- _Your goal_
Using the data below, restate exactly every line from the one with "Biochemist: And E31S, a" up to and including the one with "Biochemist: How does". No picture belongs in it.

--- Supplied material ---

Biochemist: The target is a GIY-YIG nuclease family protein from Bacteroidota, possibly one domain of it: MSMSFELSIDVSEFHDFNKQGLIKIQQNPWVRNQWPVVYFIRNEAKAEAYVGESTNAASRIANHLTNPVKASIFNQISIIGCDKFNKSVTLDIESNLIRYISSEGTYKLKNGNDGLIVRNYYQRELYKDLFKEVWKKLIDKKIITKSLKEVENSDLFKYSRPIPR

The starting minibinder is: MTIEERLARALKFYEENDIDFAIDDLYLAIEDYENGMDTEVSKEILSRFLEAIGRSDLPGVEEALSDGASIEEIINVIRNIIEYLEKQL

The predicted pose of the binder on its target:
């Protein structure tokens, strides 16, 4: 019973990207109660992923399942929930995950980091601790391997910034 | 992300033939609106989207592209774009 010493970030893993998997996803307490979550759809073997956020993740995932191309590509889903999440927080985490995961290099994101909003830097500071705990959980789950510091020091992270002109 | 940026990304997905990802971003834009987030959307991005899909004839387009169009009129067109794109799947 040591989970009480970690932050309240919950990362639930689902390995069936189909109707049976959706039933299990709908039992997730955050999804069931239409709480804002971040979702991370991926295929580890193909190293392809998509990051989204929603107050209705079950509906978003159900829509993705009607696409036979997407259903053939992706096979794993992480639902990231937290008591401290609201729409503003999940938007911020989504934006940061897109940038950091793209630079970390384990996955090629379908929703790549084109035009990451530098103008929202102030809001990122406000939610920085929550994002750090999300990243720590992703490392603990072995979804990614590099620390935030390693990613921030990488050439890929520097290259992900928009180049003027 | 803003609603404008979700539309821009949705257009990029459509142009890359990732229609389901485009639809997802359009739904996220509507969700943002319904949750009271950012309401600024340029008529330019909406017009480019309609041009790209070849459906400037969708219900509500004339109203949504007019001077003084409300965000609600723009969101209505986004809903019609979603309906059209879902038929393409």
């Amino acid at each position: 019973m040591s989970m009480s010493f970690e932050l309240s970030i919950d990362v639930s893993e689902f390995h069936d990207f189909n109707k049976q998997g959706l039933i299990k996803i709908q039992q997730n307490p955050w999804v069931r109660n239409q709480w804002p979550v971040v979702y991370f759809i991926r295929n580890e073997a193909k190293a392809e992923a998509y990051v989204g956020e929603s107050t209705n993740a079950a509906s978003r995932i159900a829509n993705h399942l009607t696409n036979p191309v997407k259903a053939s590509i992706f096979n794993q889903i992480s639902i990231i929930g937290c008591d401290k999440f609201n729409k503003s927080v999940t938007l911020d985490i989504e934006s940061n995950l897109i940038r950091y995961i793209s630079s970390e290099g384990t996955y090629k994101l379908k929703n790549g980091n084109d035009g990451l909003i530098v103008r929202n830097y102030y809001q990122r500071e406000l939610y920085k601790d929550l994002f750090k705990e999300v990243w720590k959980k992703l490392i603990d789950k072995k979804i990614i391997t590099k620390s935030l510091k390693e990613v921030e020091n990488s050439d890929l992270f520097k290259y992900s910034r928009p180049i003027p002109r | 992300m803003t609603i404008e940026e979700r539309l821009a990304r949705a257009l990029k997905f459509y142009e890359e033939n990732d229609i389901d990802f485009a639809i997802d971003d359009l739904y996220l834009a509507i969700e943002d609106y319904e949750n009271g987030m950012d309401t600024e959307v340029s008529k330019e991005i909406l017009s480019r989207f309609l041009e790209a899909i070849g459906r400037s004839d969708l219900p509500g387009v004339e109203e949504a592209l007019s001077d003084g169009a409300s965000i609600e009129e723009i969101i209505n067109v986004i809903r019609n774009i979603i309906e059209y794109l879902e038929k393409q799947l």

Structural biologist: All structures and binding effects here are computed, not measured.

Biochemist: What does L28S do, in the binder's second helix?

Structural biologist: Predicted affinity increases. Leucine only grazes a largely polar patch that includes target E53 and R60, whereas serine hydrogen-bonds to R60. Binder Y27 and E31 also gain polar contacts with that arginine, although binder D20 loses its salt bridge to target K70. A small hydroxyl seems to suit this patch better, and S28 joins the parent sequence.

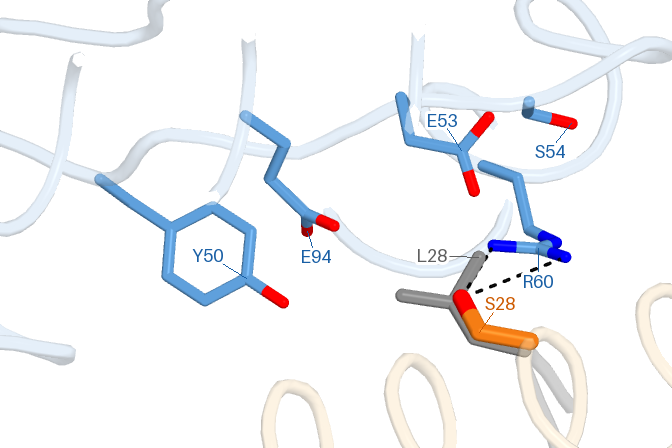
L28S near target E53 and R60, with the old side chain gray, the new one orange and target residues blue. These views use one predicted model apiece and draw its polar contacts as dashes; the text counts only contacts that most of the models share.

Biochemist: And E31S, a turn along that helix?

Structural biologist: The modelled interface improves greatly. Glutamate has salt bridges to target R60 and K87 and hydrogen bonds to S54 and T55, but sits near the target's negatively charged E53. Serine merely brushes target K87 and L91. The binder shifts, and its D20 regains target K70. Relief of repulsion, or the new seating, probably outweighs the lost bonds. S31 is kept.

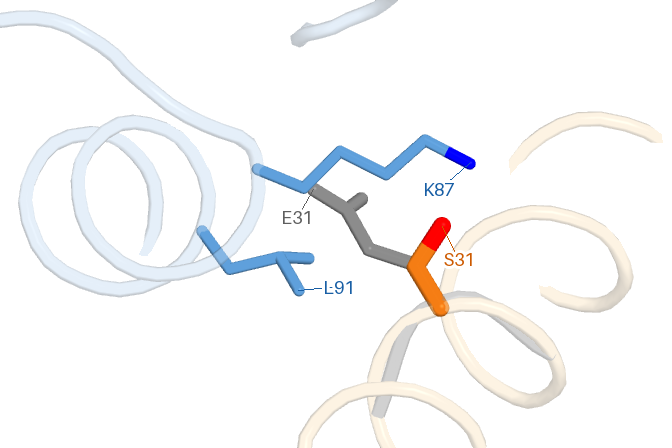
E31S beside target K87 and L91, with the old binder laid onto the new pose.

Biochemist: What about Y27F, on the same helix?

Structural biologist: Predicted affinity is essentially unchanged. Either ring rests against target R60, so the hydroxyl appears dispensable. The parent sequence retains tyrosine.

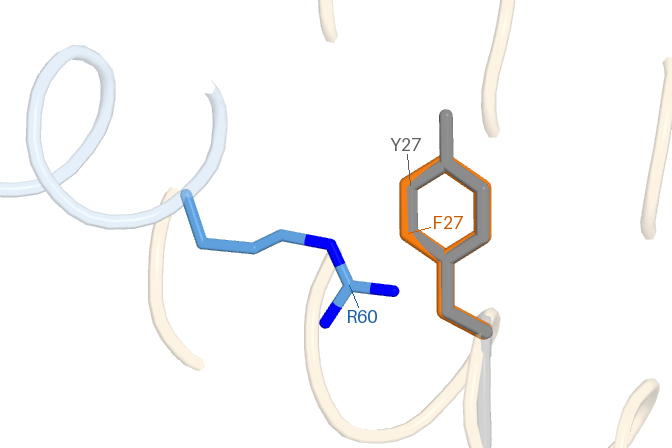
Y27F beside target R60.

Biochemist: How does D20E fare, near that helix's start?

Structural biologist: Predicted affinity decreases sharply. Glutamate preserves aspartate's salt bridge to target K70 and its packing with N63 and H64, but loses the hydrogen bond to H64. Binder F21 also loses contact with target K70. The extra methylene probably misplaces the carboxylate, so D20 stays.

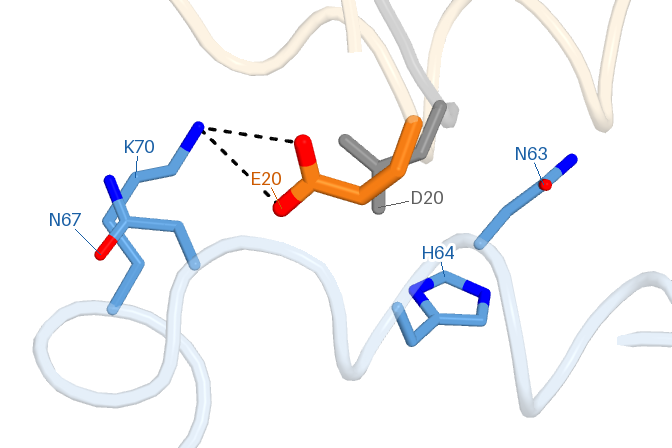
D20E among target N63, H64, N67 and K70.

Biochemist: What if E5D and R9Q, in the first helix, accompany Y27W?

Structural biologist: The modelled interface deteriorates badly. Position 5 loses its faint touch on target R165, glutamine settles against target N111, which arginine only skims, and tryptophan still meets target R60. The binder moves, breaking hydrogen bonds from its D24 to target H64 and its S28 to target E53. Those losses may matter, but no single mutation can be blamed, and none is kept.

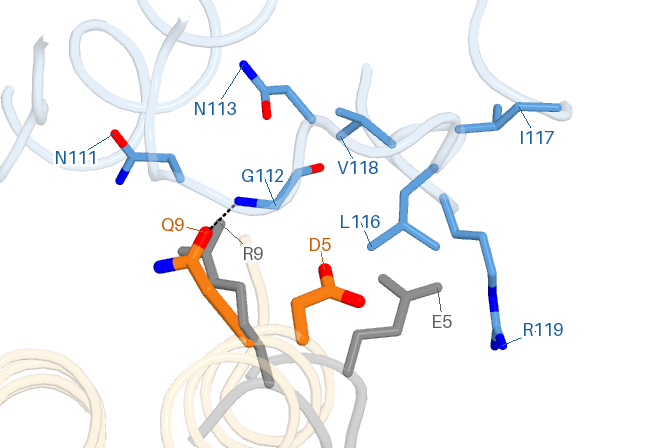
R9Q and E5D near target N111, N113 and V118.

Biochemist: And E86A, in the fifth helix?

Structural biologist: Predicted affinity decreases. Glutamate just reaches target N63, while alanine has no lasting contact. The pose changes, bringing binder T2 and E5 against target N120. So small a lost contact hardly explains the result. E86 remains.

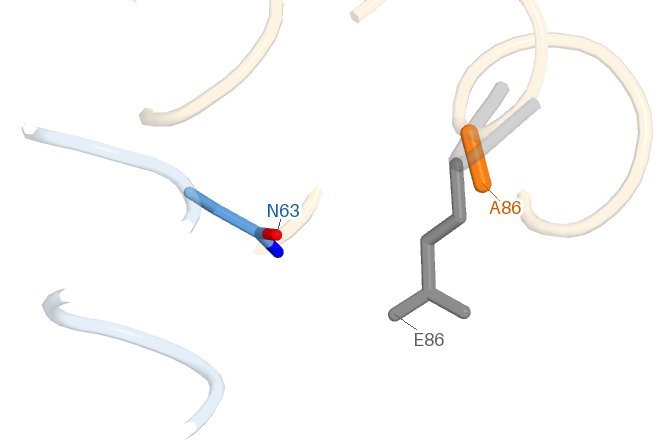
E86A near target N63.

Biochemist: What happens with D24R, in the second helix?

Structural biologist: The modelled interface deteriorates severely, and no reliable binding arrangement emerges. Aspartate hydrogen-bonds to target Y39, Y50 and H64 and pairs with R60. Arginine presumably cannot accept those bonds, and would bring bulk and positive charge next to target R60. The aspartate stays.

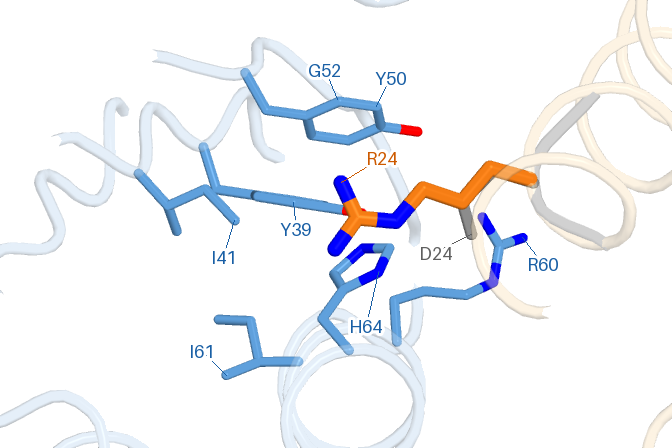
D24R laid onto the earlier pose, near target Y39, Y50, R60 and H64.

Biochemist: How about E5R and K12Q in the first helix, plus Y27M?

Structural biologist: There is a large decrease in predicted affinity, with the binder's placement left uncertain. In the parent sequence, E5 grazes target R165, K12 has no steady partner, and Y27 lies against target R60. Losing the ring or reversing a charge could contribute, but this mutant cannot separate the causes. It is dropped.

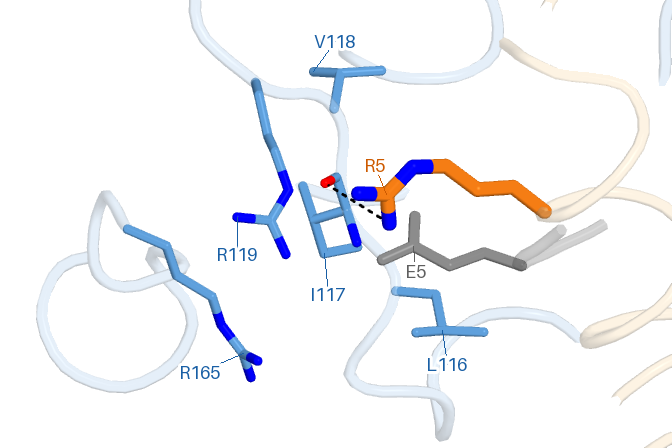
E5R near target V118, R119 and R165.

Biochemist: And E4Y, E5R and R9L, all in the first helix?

---

- _Answer to this exercise_
Biochemist: And E31S, a turn along that helix?

Structural biologist: The modelled interface improves greatly. Glutamate has salt bridges to target R60 and K87 and hydrogen bonds to S54 and T55, but sits near the target's negatively charged E53. Serine merely brushes target K87 and L91. The binder shifts, and its D20 regains target K70. Relief of repulsion, or the new seating, probably outweighs the lost bonds. S31 is kept.

E31S beside target K87 and L91, with the old binder laid onto the new pose.

Biochemist: What about Y27F, on the same helix?

Structural biologist: Predicted affinity is essentially unchanged. Either ring rests against target R60, so the hydroxyl appears dispensable. The parent sequence retains tyrosine.

Y27F beside target R60.

Biochemist: How does D20E fare, near that helix's start?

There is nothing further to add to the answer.